Ed è proprio a Helsinki, nella capitale della Finlandia, che ieri, in occasione della Giornata Internazionale sulla Libertà di Stampa, è stato conferito il Premio a Khadija Ismayilova, giornalista investigativa dell’Azerbaijan. Condannata a 7 anni e mezzo di carcere per numerosi reati, tra cui evasione fiscale, appropriazione indebita, abuso di potere e attività economica illegale, di fatto la reporter da tempo stava rilevando alcuni affari illeciti della famiglia del presidente Alyev. Come nel caso della Ismayilova, la volontà di difendere l’indipendenza dei media e di rendere omaggio ai giornalisti che mettono a rischio la propria vita nel compimento del lavoro è l’obiettivo della Giornata mondiale, proclamata dall’UNESCO nel 1993. Negli ultimi anni l’attenzione pubblica internazionale è stata posta in particolare sulla necessità di avere un’informazione di qualità.
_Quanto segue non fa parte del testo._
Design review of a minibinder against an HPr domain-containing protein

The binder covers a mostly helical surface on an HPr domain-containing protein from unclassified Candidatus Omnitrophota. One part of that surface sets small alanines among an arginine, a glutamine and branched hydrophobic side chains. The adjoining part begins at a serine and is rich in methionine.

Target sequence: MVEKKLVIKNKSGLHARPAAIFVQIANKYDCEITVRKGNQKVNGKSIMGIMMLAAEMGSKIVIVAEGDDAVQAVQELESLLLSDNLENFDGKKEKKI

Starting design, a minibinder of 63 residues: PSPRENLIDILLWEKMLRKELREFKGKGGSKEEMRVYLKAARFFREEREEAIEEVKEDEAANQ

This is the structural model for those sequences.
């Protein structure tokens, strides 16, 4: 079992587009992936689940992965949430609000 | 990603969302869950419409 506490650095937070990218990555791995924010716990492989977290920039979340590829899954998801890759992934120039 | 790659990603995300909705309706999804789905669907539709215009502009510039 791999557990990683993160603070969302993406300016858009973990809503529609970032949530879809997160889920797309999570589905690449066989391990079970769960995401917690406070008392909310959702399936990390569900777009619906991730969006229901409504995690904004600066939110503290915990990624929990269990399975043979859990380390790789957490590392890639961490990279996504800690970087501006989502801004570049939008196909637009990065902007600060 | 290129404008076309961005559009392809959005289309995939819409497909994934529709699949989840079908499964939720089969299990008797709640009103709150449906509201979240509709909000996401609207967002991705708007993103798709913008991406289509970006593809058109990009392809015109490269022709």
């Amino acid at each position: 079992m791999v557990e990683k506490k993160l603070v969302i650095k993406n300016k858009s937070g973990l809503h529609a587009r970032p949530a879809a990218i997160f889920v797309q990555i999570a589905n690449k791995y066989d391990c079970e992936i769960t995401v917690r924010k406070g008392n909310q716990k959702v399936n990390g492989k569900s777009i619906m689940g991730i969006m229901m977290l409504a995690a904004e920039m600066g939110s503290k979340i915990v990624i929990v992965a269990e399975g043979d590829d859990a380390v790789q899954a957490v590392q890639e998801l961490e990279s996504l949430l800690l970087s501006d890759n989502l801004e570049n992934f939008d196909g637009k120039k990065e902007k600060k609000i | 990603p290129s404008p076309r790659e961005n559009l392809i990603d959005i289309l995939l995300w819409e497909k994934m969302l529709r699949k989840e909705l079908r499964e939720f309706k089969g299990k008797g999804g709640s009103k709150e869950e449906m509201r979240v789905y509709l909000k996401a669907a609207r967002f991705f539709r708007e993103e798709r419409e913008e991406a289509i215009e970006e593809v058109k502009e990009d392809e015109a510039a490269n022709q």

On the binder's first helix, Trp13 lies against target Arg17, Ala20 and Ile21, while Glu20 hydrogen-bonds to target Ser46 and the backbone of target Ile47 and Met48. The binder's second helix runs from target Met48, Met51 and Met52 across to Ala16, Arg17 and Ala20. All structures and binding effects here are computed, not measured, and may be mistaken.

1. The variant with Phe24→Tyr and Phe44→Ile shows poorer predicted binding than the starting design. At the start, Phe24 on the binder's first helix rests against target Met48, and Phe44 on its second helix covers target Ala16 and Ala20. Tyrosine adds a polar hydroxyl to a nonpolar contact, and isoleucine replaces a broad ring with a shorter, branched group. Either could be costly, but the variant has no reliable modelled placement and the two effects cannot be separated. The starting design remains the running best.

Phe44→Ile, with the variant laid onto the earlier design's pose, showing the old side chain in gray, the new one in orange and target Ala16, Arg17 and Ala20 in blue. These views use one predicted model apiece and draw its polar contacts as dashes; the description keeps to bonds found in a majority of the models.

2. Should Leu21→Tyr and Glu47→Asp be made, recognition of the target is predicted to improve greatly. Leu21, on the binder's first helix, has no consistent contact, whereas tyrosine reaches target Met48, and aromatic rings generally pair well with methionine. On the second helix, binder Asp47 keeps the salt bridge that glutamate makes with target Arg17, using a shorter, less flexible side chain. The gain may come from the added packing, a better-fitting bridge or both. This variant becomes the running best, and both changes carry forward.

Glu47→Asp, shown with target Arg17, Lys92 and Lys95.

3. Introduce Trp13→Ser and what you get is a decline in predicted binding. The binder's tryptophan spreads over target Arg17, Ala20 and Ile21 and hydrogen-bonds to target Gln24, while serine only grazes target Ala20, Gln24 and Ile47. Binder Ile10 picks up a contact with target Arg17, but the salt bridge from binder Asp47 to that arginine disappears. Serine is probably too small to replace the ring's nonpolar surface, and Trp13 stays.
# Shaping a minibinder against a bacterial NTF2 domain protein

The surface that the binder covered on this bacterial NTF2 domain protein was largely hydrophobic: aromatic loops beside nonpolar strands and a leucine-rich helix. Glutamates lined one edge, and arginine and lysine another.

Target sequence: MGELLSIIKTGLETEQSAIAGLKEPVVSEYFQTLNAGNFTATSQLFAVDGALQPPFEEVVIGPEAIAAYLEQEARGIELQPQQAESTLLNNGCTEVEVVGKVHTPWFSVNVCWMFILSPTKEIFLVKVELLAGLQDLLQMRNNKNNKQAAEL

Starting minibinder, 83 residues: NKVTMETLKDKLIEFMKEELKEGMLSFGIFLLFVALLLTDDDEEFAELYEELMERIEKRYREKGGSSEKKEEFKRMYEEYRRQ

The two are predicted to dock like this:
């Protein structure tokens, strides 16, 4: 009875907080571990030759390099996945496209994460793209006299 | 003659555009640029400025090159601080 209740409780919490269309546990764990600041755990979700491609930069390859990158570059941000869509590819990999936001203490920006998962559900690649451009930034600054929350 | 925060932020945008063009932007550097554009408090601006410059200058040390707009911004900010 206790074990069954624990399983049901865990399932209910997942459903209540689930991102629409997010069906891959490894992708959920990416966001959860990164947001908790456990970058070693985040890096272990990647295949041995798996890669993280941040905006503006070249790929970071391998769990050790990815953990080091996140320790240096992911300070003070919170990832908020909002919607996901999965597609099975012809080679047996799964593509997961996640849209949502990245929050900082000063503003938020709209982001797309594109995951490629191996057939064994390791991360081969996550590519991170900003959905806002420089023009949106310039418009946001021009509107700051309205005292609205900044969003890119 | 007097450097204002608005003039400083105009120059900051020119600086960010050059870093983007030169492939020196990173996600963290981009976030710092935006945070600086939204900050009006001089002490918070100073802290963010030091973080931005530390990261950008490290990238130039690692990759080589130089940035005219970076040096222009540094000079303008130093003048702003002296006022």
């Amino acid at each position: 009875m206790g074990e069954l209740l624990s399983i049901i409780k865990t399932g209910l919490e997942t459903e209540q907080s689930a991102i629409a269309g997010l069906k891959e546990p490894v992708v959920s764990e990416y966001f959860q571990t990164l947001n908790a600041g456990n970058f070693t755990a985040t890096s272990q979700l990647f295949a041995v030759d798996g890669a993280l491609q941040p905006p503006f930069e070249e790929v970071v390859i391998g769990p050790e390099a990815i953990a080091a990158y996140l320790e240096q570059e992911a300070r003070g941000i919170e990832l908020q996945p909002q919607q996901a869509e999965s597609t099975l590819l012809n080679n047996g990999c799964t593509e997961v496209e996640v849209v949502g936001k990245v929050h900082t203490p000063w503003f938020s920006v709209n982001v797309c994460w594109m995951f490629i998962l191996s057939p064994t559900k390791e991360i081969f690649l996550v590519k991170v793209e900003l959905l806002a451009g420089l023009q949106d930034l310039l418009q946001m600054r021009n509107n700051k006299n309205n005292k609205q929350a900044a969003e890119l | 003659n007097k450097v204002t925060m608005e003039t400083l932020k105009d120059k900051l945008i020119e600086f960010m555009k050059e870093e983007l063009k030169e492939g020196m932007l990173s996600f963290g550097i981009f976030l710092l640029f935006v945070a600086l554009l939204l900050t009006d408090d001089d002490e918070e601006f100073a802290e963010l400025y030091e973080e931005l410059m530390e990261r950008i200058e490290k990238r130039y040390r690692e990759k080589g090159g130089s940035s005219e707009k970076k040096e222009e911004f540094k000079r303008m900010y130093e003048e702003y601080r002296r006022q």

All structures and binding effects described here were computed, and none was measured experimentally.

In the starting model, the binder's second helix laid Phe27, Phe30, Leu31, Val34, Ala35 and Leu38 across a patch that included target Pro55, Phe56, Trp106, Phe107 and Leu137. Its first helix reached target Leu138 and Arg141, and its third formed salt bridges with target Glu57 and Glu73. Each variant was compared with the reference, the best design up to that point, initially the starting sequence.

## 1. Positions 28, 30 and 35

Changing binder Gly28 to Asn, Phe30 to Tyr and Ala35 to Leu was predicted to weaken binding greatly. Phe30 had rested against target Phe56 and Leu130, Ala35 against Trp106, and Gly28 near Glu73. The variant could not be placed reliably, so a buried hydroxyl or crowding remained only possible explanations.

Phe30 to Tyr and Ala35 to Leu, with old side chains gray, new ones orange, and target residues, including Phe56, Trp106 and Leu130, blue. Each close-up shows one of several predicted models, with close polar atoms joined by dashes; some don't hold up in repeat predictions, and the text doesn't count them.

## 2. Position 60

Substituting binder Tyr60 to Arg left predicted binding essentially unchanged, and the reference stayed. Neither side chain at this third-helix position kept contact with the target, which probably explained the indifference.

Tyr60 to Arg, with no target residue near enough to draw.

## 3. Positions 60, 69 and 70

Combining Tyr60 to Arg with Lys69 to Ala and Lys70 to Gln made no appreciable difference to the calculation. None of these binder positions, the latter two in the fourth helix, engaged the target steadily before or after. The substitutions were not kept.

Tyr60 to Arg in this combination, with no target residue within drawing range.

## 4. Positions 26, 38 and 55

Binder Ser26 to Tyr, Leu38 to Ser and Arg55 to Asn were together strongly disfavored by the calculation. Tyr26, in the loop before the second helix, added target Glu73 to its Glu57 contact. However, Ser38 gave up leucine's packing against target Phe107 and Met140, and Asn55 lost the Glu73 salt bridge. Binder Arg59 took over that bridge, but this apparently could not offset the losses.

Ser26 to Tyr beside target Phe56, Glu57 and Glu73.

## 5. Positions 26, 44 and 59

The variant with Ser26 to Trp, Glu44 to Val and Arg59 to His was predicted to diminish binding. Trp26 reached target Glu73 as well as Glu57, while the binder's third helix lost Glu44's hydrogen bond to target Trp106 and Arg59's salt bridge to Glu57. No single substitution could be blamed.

Niente di più vicino alla nostra realtà fatta di social network usati spesso come principali fonti di informazione piuttosto che come strumenti di comunicazione, con un analfabetismo reale nel distinguere e nel promuovere notizie reali da “bufale” e “articoli di propaganda”, o analisi competenti da trattati di improvvisati tuttologi. È questo uno dei rischi connaturati a una gestione dell’informazione diffusa e in mano a dei non professionisti. Un enorme pericolo che sottende la tendenza odierna a identificare la libertà di stampa con la garanzia di accesso agli strumenti di comunicazione; pari attenzione andrebbe invece posta sulla qualità delle notizie veicolate e sulla possibile manipolazione dell’informazione, da sempre un’arma che pare essersi affinata. Dinanzi a questa realtà, si ha dunque l’esigenza che il giornalismo faccia più che mai il suo lavoro certosino di verifica, rielaborazione e diffusione delle informazioni, ben coscio del rischio di scadere in azioni di propaganda a favore tanto della politica quanto di capitali importanti o di interessi di parte.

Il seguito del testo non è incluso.